The morning after the night before, Ray lay in a pool of sunlight and stared at it.

The ring wasn’t expensive, because he couldn’t do expensive on what he was getting paid; they both knew that going in, but it didn’t matter to them.  Not much mattered except that they wanted to get married, and suddenly nothing else was more important than that.  Three days later they were standing up in front of the judge, and on this fourth day Ray was sleepy and satisfied and probably happier than he’d ever been in his whole fuck-up of a life.

He took some time this morning to study the ring, glinting in the morning sun.  The band was white gold with some kind of Celtic engraving on it, flowing grooves and knots that meant something about love and faith and God, he’d been told. 

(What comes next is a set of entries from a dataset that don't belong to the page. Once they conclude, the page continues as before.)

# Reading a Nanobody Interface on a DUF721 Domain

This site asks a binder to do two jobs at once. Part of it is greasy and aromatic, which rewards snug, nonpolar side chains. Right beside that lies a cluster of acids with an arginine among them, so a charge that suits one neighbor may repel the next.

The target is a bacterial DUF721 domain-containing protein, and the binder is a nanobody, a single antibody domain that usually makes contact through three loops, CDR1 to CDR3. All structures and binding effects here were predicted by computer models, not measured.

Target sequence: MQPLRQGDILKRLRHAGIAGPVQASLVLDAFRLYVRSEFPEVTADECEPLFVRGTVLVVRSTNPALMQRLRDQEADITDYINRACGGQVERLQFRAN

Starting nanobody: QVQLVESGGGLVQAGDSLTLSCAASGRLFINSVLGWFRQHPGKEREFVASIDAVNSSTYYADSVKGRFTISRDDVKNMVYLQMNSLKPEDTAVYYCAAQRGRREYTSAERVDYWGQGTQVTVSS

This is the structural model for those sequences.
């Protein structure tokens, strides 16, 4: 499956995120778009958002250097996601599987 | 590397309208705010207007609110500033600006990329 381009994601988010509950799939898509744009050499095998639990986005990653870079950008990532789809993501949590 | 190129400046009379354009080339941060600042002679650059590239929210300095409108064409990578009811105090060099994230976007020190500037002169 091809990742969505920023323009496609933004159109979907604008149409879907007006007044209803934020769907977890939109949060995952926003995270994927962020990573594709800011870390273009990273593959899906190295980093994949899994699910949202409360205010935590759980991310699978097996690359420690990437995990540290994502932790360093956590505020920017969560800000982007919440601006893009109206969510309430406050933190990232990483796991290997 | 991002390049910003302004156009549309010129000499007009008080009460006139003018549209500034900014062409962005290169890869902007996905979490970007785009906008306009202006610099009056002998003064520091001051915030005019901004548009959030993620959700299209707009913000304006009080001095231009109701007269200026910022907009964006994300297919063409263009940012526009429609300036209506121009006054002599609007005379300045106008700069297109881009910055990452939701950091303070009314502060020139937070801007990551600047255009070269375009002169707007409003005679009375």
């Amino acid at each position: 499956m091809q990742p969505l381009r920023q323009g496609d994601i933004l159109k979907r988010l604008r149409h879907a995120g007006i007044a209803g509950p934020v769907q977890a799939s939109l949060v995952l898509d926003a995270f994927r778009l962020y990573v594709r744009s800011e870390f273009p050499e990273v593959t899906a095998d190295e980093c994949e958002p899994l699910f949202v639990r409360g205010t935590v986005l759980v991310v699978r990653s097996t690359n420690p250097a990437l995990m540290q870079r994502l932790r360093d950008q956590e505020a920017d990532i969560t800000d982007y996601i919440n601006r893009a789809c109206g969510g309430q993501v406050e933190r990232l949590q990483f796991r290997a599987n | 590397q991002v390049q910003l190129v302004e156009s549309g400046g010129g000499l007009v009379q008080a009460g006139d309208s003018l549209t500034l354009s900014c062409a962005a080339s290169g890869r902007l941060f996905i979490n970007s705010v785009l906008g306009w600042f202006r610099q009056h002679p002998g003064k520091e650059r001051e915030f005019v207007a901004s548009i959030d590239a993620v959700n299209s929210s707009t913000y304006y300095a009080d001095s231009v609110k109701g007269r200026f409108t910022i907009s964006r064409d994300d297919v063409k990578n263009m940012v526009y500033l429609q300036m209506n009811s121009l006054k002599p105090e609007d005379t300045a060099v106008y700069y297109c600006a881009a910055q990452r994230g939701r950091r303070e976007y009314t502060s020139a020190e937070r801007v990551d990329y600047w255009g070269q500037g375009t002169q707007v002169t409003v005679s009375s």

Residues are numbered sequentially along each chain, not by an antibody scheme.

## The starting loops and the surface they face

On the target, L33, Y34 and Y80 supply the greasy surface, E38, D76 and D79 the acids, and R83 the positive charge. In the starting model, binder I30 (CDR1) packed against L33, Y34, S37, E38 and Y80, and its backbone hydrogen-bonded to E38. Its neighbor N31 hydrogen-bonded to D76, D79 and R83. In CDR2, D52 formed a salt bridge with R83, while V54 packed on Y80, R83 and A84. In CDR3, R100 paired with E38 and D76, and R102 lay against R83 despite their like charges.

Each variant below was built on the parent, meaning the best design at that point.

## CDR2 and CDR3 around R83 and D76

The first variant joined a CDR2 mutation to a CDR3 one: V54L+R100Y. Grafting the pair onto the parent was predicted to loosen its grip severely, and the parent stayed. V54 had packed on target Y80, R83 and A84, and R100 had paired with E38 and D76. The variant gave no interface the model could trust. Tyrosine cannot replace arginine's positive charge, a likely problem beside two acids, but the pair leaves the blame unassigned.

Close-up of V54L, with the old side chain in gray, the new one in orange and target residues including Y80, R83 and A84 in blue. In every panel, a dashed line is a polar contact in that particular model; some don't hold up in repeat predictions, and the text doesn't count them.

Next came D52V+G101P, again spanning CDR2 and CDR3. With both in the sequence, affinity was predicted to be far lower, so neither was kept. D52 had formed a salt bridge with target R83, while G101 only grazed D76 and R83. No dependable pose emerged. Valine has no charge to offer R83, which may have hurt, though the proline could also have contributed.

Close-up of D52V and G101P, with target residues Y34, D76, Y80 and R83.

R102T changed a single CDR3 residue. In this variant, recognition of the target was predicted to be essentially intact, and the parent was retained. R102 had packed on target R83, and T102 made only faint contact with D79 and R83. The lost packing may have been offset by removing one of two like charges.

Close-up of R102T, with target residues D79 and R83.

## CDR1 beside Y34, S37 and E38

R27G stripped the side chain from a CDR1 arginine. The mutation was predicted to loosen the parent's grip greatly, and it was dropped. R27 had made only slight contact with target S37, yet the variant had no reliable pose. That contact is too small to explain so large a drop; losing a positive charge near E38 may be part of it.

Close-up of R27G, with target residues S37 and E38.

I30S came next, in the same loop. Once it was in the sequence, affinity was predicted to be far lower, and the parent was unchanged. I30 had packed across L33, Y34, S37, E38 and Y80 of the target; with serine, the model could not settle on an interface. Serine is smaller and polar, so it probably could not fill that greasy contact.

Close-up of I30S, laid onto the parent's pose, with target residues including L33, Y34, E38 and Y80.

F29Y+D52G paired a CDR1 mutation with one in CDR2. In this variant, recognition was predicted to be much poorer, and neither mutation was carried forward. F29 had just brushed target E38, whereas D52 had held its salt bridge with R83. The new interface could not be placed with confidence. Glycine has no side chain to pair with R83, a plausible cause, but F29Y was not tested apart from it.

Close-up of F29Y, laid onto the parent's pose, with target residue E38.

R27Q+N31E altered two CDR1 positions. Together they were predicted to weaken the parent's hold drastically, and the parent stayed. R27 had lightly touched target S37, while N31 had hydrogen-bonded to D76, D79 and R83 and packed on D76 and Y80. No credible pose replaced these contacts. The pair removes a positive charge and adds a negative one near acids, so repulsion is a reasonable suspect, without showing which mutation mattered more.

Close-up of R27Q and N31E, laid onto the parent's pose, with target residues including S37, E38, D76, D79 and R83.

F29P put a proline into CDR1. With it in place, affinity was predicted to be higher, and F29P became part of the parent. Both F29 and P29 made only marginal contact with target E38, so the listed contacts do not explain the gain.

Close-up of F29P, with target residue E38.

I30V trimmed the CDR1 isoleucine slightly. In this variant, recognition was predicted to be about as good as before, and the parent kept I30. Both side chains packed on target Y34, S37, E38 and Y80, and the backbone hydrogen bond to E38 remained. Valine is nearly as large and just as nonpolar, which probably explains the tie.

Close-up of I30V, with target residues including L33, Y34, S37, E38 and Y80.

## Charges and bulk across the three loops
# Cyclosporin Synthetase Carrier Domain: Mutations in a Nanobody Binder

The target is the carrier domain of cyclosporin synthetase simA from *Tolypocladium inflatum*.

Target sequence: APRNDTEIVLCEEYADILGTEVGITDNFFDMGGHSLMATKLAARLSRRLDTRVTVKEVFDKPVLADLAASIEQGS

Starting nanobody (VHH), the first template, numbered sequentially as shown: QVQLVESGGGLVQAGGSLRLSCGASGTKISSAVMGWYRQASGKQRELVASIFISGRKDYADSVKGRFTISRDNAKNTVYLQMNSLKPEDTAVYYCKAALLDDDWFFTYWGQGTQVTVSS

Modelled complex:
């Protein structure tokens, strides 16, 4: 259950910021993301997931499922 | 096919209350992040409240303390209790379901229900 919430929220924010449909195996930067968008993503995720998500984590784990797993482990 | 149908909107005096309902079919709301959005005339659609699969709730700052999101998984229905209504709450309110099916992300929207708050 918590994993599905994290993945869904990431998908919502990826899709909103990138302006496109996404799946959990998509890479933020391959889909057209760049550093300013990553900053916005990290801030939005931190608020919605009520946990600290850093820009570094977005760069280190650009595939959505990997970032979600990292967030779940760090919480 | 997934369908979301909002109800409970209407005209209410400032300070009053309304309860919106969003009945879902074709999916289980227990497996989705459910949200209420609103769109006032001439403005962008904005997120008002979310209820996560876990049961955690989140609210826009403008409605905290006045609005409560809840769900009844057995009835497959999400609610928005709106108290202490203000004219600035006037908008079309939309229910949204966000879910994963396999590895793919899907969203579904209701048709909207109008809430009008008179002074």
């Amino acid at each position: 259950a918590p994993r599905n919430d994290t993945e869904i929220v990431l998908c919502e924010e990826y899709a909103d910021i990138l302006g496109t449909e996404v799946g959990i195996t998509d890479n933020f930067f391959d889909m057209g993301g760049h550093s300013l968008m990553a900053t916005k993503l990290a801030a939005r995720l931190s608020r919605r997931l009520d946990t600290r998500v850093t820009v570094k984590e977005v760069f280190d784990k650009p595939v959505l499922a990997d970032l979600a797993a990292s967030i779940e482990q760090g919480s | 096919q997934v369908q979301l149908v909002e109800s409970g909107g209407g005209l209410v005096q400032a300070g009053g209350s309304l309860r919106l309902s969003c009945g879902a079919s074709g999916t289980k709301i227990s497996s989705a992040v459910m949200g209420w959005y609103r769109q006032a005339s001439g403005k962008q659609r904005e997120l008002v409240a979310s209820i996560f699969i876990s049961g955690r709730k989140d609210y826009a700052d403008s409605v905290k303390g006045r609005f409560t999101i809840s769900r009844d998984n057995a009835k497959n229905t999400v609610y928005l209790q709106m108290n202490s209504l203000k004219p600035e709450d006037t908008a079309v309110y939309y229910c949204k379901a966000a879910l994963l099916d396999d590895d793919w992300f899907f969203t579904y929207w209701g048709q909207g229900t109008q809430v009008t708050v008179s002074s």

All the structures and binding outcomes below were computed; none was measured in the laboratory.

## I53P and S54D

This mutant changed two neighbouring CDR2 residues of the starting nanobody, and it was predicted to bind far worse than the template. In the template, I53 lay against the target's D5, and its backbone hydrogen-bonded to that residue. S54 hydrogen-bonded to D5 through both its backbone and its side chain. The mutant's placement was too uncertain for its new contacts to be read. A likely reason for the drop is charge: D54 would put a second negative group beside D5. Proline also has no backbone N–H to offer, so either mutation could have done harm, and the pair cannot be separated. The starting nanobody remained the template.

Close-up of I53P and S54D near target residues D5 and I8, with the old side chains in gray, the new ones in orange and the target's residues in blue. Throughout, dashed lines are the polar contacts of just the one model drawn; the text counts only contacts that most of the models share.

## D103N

That didn’t matter much to him either, to tell the truth.  What mattered was the fact of it, the fact that Ray had put the ring on that finger, that his hands had held it, kept it warm until it was time.  He really had to concentrate to get it right on the first try, because his hands were shaking a little.  It wasn’t wedding day jitters or anything, not like you’d expect; just plain old garden variety terror.  Nothing serious.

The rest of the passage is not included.